L’arbitrage est un mode de résolution alternatif des différends dans le cadre duquel au lieu de présenter leur litige aux juridictions judiciaires nationales, les parties choisissent de confier sa résolution à un tribunal arbitral dont elles auront (directement ou indirectement) choisi les membres. Il ne s’agit donc pas comme dans la médiation ou la conciliation de se mettre d’accord sur une issue transactionnelle mais bien d’obtenir une décision à caractère juridictionnel qui pourra faire l’objet de mesures d’exécution forcée suite à une intervention minimale du juge judiciaire.
L’arbitrage international, parce qu’il présente de nombreux avantages - flexibilité, adéquation aux affaires internationales du fait de l’application de règles de caractère transnational, confidentialité, compétence et qualité des arbitres, etc. - est un secteur en forte croissance depuis une vingtaine d’années. Toutefois, la place que les femmes occupent, comme conseils des parties et comme arbitres y demeure particulièrement limitée. Ainsi, si l’on considère le nombre de désignations de femmes en tant qu’arbitre, les chiffres qui circulent dans la communauté de l’arbitrage international sont glaçants : 6,5 % des arbitres seraient des femmes1.
Comparant l’incomparable, ce chiffre apparaît bien faible, même en prenant pour étalon le barreau de Paris, au sein duquel "le pourcentage d'associées excédait tout juste les 20 % dans les 100 plus importants cabinets d'affaires"2. Le chiffre déploré par la presse française concernant les avocats d’affaires en général est, malgré tout, trois fois supérieur à celui déploré par la communauté de l’arbitrage international.

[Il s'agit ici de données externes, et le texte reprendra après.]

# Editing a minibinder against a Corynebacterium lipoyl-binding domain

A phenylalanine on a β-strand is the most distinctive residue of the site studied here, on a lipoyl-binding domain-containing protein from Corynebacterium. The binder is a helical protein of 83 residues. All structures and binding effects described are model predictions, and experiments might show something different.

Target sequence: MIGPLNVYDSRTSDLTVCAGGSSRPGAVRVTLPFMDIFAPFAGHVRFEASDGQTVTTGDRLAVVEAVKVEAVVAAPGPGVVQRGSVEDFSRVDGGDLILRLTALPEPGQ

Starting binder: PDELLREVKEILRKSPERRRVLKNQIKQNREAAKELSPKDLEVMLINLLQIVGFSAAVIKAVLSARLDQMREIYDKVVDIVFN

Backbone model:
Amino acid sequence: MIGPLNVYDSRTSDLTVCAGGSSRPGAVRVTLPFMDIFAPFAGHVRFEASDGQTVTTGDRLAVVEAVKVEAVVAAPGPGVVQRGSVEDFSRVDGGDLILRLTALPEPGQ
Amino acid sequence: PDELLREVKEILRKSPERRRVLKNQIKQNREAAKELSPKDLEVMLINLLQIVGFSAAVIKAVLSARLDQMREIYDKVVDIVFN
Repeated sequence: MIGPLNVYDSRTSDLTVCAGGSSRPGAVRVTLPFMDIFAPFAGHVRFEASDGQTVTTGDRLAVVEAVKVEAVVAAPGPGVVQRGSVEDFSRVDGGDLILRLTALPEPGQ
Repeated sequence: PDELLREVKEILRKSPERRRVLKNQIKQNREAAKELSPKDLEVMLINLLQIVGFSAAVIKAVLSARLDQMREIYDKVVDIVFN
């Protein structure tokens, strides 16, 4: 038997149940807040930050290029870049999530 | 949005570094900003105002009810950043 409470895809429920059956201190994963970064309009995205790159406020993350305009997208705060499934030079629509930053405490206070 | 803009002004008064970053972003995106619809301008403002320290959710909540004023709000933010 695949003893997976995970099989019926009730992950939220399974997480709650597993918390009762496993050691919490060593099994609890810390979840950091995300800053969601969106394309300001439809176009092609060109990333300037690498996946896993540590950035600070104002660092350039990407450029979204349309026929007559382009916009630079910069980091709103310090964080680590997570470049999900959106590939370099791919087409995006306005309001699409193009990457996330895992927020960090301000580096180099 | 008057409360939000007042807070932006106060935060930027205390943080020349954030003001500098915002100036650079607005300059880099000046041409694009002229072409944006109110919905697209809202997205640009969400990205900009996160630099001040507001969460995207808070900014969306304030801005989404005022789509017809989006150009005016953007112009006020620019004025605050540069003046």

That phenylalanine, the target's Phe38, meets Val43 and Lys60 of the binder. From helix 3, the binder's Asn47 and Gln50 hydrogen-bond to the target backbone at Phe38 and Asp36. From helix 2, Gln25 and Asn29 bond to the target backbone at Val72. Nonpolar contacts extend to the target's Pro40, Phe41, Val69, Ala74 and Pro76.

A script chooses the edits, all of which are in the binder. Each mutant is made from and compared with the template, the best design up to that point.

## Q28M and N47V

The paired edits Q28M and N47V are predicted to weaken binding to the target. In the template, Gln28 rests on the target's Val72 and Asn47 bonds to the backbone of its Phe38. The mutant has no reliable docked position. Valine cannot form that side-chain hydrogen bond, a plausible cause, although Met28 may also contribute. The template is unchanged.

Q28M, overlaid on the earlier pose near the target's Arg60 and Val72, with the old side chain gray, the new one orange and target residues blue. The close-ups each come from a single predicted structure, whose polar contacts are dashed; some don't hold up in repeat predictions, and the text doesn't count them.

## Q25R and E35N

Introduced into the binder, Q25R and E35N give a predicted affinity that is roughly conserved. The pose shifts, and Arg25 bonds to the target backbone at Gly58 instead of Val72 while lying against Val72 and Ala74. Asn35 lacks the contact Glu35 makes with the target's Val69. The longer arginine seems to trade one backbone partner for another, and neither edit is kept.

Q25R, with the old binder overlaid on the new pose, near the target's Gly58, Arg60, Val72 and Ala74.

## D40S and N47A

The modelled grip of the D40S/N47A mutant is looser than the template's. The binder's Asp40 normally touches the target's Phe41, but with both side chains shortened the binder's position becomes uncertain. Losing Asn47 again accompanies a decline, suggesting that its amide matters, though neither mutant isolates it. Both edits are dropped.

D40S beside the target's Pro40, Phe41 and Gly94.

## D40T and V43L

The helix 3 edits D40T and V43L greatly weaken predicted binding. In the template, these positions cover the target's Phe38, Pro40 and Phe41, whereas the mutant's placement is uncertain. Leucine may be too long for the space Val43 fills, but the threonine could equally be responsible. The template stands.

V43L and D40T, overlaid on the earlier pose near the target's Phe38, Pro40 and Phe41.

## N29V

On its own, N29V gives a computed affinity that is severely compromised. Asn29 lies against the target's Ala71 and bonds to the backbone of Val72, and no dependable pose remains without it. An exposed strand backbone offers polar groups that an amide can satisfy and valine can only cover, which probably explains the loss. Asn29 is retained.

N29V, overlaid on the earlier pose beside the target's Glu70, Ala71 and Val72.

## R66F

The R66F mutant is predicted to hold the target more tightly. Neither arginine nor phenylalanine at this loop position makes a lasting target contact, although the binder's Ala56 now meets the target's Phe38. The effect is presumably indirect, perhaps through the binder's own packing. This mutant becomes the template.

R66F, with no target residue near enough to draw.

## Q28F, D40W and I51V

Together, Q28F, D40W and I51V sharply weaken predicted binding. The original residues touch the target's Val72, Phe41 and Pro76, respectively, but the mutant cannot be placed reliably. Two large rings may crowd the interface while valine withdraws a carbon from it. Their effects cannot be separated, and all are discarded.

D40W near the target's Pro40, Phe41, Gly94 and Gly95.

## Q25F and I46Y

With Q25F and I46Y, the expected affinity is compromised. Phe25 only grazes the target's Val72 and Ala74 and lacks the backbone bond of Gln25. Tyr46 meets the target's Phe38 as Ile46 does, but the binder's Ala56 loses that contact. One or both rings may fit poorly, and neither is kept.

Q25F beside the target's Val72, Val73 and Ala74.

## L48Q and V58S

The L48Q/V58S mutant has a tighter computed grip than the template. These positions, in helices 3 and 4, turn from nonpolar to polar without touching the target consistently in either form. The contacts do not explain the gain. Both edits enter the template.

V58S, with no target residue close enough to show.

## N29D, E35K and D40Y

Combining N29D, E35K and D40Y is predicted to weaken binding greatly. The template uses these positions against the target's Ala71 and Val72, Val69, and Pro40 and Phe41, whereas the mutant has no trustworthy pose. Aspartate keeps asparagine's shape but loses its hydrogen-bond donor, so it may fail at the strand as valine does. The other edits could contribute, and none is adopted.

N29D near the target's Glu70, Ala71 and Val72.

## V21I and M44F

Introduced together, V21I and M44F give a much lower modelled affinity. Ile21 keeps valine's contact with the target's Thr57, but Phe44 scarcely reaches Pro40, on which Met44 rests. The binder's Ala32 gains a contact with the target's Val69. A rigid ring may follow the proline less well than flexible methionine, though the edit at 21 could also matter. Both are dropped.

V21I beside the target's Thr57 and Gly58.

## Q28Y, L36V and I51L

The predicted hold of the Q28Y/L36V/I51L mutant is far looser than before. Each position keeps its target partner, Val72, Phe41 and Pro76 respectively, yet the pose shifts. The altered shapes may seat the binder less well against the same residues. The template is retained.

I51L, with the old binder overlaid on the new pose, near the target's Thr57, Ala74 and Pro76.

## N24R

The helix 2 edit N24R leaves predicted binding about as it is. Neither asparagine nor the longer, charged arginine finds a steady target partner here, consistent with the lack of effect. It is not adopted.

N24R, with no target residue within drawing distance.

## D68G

Au lendemain de la journée de la femme, l’association Arbitral Women créée dans le but d’encourager le développement de réseaux entre femmes, organisait un "speednetworking". Cet événement co-organisé par le cabinet August & Debouzy dont la pratique "arbitrage international" est incarnée par deux associées : Marie Danis et Carine Dupeyron, a permis de rassembler environ 60 professionnelles de l’arbitrage (5 experts financiers, 2 universitaires, et 8 membres d’institutions d’arbitrage, les autres participantes étant toutes avocates). Une dizaine de ces femmes environ intervient comme arbitre.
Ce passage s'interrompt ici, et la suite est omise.